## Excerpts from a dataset
□ □ □ □

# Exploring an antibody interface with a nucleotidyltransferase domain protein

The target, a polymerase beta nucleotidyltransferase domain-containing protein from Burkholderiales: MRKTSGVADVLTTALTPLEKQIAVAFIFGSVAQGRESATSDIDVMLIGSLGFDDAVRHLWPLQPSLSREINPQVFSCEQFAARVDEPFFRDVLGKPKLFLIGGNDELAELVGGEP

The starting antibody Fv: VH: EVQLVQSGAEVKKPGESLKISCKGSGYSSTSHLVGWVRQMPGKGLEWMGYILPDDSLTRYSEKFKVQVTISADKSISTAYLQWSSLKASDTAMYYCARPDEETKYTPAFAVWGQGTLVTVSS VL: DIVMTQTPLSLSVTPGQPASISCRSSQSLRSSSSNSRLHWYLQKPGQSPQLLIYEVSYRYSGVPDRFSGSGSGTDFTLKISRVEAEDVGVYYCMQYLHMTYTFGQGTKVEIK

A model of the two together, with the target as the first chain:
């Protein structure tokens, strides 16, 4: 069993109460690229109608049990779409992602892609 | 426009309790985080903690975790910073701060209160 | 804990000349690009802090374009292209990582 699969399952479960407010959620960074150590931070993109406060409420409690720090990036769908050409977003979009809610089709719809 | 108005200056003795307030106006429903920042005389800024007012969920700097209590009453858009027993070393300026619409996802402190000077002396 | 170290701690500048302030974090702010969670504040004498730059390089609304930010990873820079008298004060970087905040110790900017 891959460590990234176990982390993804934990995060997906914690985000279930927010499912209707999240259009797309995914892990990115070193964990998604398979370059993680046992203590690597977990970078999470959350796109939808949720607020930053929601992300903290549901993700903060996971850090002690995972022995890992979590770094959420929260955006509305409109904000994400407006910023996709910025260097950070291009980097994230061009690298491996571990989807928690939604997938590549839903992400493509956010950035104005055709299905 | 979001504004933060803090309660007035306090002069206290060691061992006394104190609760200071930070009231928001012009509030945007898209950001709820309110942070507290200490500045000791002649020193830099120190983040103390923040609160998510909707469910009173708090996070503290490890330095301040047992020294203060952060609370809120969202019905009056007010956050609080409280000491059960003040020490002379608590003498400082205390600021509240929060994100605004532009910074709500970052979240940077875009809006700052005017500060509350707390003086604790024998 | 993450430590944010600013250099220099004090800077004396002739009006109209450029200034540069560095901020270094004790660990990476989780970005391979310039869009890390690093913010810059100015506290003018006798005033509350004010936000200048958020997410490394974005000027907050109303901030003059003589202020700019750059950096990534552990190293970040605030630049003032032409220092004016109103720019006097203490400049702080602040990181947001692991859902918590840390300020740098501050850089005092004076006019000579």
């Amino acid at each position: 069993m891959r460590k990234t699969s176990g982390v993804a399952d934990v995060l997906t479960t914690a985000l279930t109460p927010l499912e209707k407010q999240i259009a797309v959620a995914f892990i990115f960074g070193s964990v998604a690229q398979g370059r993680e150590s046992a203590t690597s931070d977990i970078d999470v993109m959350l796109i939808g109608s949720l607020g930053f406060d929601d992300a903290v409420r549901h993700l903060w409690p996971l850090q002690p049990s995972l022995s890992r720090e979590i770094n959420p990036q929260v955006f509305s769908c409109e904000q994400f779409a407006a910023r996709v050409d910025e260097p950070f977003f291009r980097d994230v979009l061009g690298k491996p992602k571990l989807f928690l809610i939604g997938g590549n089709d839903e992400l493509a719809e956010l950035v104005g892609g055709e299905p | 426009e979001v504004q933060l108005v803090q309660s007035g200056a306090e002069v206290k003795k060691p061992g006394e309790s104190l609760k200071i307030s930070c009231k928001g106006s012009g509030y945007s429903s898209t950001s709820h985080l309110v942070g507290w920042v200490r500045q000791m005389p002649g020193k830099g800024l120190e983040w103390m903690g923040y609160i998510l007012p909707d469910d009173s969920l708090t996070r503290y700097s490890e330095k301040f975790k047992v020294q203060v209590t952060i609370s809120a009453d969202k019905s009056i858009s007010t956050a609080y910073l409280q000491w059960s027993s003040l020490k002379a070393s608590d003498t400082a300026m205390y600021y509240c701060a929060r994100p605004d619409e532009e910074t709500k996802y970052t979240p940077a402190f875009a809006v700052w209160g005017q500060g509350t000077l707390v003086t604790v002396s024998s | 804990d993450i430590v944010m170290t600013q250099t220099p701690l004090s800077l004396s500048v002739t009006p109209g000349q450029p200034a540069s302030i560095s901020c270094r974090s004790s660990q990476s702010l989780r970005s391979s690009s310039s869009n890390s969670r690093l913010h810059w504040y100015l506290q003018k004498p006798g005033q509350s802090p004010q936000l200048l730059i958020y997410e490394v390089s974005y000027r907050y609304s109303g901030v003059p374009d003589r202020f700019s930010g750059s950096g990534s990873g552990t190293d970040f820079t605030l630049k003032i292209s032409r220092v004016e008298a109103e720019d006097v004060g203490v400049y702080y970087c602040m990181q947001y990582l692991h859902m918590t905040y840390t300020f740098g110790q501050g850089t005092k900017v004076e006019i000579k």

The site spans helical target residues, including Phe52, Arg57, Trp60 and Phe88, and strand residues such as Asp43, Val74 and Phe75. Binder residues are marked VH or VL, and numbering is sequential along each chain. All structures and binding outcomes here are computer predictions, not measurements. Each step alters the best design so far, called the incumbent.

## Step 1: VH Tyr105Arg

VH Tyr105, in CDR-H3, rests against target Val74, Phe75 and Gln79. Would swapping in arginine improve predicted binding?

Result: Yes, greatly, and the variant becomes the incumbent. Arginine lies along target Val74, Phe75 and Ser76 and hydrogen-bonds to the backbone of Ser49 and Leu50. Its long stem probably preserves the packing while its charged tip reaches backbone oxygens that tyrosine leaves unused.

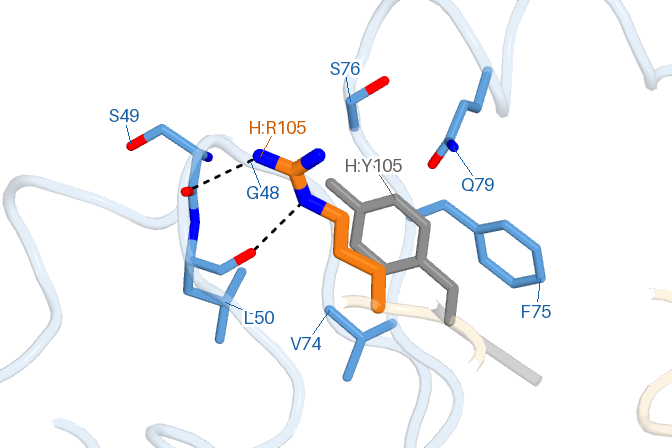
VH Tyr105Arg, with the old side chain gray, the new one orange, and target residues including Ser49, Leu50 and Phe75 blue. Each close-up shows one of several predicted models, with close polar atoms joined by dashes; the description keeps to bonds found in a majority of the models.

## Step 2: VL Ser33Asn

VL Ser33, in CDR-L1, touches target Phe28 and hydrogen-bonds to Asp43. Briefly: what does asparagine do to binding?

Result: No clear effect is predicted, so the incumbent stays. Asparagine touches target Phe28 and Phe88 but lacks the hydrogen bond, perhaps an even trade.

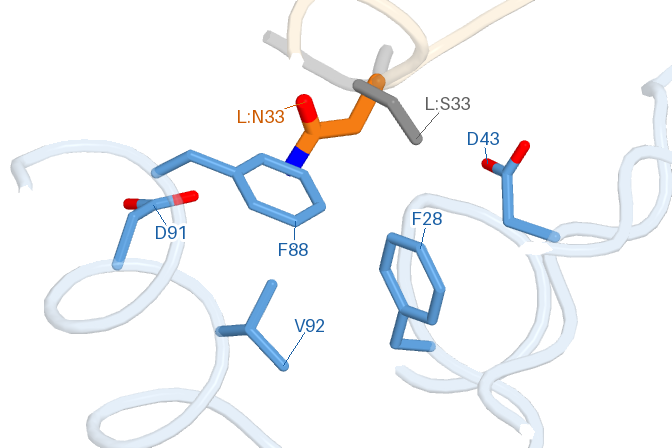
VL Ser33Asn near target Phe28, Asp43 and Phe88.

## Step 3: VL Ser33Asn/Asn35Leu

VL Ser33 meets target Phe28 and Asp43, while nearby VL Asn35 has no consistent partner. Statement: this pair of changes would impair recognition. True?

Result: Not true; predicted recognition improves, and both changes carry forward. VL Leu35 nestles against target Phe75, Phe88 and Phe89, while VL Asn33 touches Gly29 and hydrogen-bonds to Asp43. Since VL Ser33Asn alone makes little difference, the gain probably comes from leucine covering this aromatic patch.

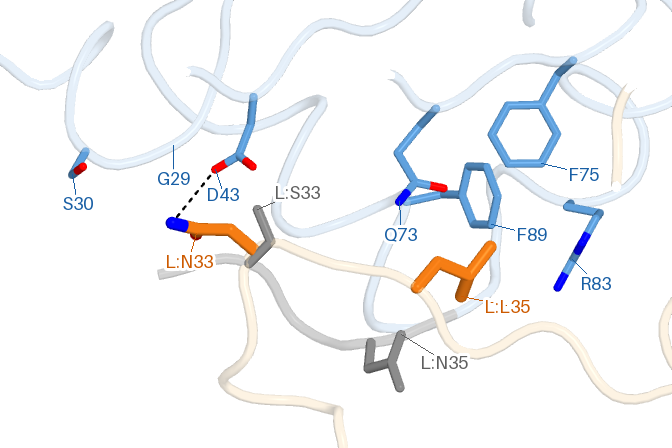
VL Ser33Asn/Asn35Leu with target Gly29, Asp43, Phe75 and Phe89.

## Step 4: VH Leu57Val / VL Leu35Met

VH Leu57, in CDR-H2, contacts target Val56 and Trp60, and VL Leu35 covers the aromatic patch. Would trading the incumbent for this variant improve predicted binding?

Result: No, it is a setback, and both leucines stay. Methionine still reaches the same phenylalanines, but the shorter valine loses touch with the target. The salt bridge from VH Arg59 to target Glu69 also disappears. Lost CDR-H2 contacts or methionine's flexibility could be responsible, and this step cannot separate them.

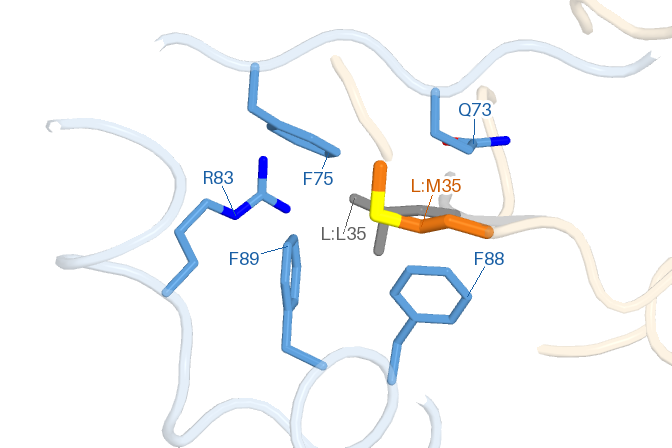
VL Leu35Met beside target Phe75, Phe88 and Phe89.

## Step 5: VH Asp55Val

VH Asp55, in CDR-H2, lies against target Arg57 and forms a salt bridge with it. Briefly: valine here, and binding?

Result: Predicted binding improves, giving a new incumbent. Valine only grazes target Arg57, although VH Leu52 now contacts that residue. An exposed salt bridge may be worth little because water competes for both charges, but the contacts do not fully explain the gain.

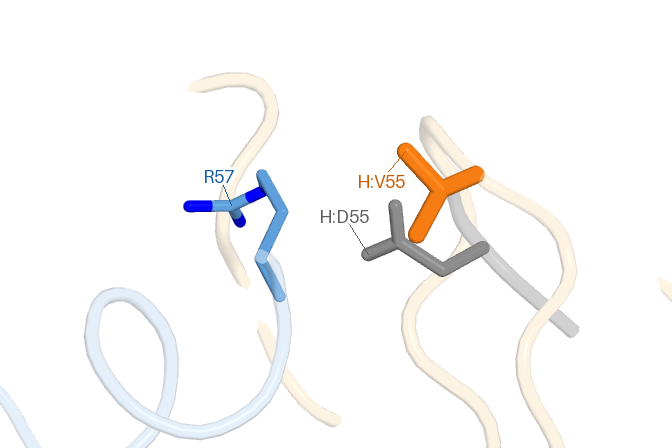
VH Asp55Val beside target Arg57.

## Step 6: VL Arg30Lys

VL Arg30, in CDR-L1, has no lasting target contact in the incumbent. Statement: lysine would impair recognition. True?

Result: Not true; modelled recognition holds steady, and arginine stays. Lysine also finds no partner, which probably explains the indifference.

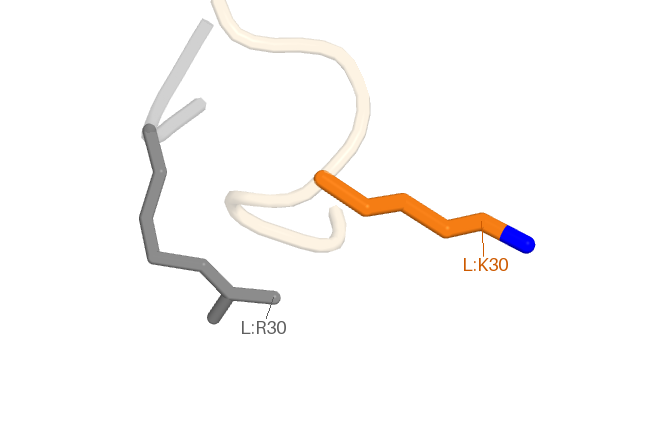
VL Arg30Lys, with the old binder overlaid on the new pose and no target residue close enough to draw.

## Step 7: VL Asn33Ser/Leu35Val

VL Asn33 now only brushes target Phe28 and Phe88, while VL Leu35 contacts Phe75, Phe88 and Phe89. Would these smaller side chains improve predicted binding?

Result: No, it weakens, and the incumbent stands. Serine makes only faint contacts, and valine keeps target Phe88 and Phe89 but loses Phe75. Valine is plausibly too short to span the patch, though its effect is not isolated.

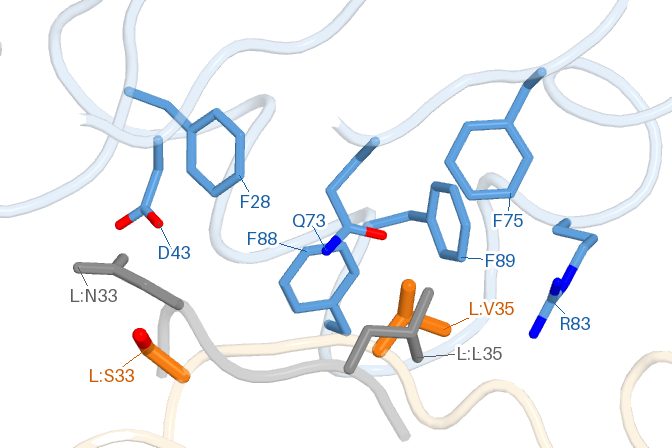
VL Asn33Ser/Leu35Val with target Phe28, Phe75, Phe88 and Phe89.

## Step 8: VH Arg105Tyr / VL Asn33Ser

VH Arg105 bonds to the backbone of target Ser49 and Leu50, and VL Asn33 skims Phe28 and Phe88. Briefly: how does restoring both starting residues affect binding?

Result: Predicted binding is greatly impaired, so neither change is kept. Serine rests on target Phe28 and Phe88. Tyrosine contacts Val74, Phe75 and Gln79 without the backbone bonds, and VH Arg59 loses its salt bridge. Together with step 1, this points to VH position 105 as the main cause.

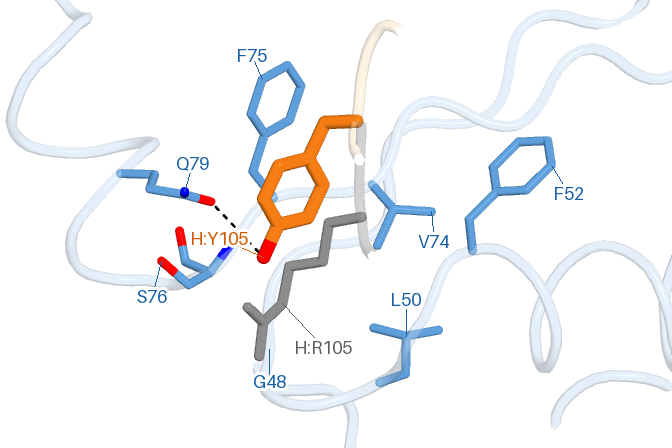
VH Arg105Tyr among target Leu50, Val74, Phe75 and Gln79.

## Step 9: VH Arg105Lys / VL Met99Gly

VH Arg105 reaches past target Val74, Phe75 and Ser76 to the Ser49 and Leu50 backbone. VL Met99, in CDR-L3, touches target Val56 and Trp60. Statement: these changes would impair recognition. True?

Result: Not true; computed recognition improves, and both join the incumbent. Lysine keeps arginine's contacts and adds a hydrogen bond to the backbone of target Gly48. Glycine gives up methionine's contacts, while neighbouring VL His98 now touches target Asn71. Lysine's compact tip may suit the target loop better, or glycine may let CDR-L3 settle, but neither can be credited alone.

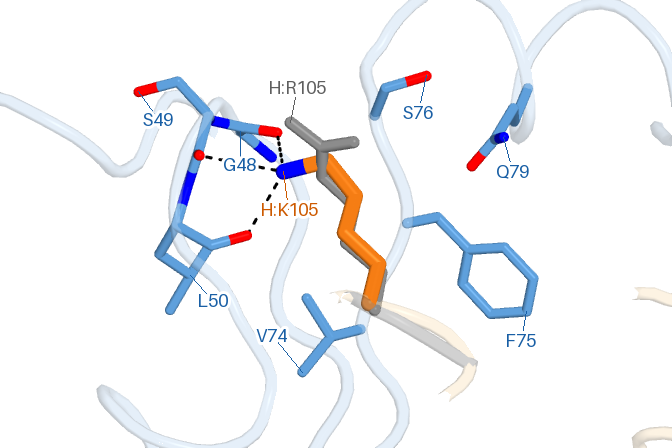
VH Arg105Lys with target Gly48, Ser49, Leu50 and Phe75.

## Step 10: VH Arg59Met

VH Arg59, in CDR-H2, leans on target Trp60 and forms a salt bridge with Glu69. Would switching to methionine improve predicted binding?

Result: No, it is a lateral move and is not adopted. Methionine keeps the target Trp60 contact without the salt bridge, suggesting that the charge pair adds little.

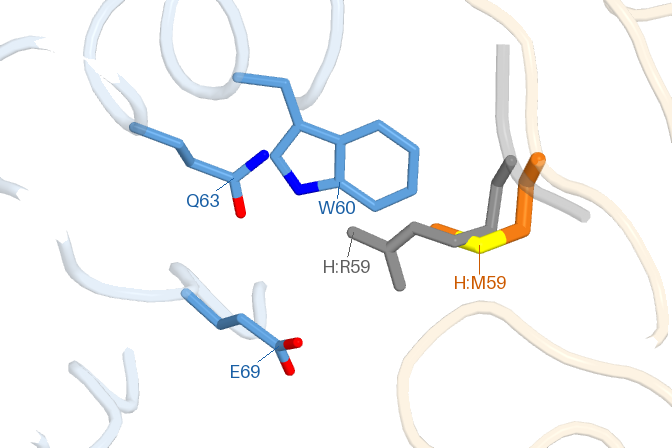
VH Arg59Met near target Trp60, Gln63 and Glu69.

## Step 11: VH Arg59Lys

□ □ □ □

## TASK BRIEF
Exactly one number is wanted in reply: the count of lines above that hold the string "forms".

## RESPONSE
2